[Records for this exercise]
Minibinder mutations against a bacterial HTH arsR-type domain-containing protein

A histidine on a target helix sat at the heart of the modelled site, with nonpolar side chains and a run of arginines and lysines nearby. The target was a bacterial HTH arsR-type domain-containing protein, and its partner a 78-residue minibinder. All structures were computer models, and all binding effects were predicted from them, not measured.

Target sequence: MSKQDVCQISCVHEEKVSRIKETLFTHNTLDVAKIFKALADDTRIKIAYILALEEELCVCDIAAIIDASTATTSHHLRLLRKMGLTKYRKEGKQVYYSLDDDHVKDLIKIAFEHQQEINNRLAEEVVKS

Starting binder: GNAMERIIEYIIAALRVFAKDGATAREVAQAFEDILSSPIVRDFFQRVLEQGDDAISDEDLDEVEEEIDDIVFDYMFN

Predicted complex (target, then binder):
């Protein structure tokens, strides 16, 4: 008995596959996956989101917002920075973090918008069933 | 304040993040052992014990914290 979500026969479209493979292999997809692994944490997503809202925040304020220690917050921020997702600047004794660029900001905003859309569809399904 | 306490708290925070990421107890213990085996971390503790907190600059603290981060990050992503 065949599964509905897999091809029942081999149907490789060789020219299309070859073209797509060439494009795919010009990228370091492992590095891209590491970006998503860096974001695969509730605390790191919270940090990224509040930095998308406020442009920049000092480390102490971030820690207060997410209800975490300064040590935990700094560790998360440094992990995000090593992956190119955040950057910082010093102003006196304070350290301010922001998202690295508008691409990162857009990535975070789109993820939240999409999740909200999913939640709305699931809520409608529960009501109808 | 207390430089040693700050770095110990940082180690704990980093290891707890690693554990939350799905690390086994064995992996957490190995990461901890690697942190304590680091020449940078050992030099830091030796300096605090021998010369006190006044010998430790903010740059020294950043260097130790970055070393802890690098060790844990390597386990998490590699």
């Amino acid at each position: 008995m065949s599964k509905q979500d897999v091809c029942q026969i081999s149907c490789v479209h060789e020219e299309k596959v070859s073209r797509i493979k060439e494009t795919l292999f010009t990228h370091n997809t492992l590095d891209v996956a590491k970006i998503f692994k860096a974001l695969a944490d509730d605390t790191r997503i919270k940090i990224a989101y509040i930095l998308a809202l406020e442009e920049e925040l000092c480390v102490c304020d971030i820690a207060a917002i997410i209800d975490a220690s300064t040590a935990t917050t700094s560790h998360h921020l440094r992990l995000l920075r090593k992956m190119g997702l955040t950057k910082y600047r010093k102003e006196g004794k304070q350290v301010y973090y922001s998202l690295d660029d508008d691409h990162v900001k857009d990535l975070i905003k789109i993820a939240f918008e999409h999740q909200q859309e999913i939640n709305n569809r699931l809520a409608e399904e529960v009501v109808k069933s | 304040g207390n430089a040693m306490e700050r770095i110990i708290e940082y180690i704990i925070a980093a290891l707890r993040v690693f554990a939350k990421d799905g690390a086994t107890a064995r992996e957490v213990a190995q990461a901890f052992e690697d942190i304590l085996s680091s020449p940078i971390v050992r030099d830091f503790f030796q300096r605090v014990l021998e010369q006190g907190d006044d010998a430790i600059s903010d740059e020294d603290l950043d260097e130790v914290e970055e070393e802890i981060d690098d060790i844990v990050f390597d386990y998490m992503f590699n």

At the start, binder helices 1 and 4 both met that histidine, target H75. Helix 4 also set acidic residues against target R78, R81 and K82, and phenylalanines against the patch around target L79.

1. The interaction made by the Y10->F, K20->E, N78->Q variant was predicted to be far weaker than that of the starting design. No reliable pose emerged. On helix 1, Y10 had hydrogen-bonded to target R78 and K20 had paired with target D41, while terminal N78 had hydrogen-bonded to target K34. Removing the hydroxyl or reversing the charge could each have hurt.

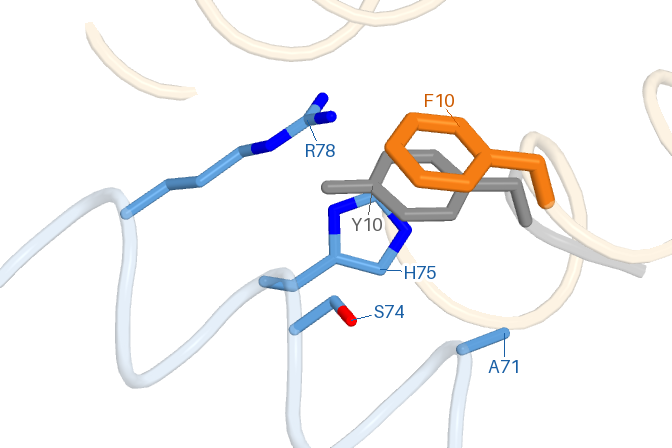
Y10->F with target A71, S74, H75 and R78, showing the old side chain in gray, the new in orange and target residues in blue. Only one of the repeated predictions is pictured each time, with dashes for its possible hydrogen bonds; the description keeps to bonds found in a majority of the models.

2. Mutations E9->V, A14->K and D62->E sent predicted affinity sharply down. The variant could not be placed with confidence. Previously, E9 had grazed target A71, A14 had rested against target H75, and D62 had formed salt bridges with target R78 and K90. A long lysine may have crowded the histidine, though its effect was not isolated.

[Problem to solve] The whole listing should be reproduced exactly. Images don't go in.

[Answer to this problem]
Minibinder mutations against a bacterial HTH arsR-type domain-containing protein

A histidine on a target helix sat at the heart of the modelled site, with nonpolar side chains and a run of arginines and lysines nearby. The target was a bacterial HTH arsR-type domain-containing protein, and its partner a 78-residue minibinder. All structures were computer models, and all binding effects were predicted from them, not measured.

Target sequence: MSKQDVCQISCVHEEKVSRIKETLFTHNTLDVAKIFKALADDTRIKIAYILALEEELCVCDIAAIIDASTATTSHHLRLLRKMGLTKYRKEGKQVYYSLDDDHVKDLIKIAFEHQQEINNRLAEEVVKS

Starting binder: GNAMERIIEYIIAALRVFAKDGATAREVAQAFEDILSSPIVRDFFQRVLEQGDDAISDEDLDEVEEEIDDIVFDYMFN

Predicted complex (target, then binder):
């Protein structure tokens, strides 16, 4: 008995596959996956989101917002920075973090918008069933 | 304040993040052992014990914290 979500026969479209493979292999997809692994944490997503809202925040304020220690917050921020997702600047004794660029900001905003859309569809399904 | 306490708290925070990421107890213990085996971390503790907190600059603290981060990050992503 065949599964509905897999091809029942081999149907490789060789020219299309070859073209797509060439494009795919010009990228370091492992590095891209590491970006998503860096974001695969509730605390790191919270940090990224509040930095998308406020442009920049000092480390102490971030820690207060997410209800975490300064040590935990700094560790998360440094992990995000090593992956190119955040950057910082010093102003006196304070350290301010922001998202690295508008691409990162857009990535975070789109993820939240999409999740909200999913939640709305699931809520409608529960009501109808 | 207390430089040693700050770095110990940082180690704990980093290891707890690693554990939350799905690390086994064995992996957490190995990461901890690697942190304590680091020449940078050992030099830091030796300096605090021998010369006190006044010998430790903010740059020294950043260097130790970055070393802890690098060790844990390597386990998490590699």
């Amino acid at each position: 008995m065949s599964k509905q979500d897999v091809c029942q026969i081999s149907c490789v479209h060789e020219e299309k596959v070859s073209r797509i493979k060439e494009t795919l292999f010009t990228h370091n997809t492992l590095d891209v996956a590491k970006i998503f692994k860096a974001l695969a944490d509730d605390t790191r997503i919270k940090i990224a989101y509040i930095l998308a809202l406020e442009e920049e925040l000092c480390v102490c304020d971030i820690a207060a917002i997410i209800d975490a220690s300064t040590a935990t917050t700094s560790h998360h921020l440094r992990l995000l920075r090593k992956m190119g997702l955040t950057k910082y600047r010093k102003e006196g004794k304070q350290v301010y973090y922001s998202l690295d660029d508008d691409h990162v900001k857009d990535l975070i905003k789109i993820a939240f918008e999409h999740q909200q859309e999913i939640n709305n569809r699931l809520a409608e399904e529960v009501v109808k069933s | 304040g207390n430089a040693m306490e700050r770095i110990i708290e940082y180690i704990i925070a980093a290891l707890r993040v690693f554990a939350k990421d799905g690390a086994t107890a064995r992996e957490v213990a190995q990461a901890f052992e690697d942190i304590l085996s680091s020449p940078i971390v050992r030099d830091f503790f030796q300096r605090v014990l021998e010369q006190g907190d006044d010998a430790i600059s903010d740059e020294d603290l950043d260097e130790v914290e970055e070393e802890i981060d690098d060790i844990v990050f390597d386990y998490m992503f590699n």

At the start, binder helices 1 and 4 both met that histidine, target H75. Helix 4 also set acidic residues against target R78, R81 and K82, and phenylalanines against the patch around target L79.

1. The interaction made by the Y10->F, K20->E, N78->Q variant was predicted to be far weaker than that of the starting design. No reliable pose emerged. On helix 1, Y10 had hydrogen-bonded to target R78 and K20 had paired with target D41, while terminal N78 had hydrogen-bonded to target K34. Removing the hydroxyl or reversing the charge could each have hurt.

Y10->F with target A71, S74, H75 and R78, showing the old side chain in gray, the new in orange and target residues in blue. Only one of the repeated predictions is pictured each time, with dashes for its possible hydrogen bonds; the description keeps to bonds found in a majority of the models.

2. Mutations E9->V, A14->K and D62->E sent predicted affinity sharply down. The variant could not be placed with confidence. Previously, E9 had grazed target A71, A14 had rested against target H75, and D62 had formed salt bridges with target R78 and K90. A long lysine may have crowded the histidine, though its effect was not isolated.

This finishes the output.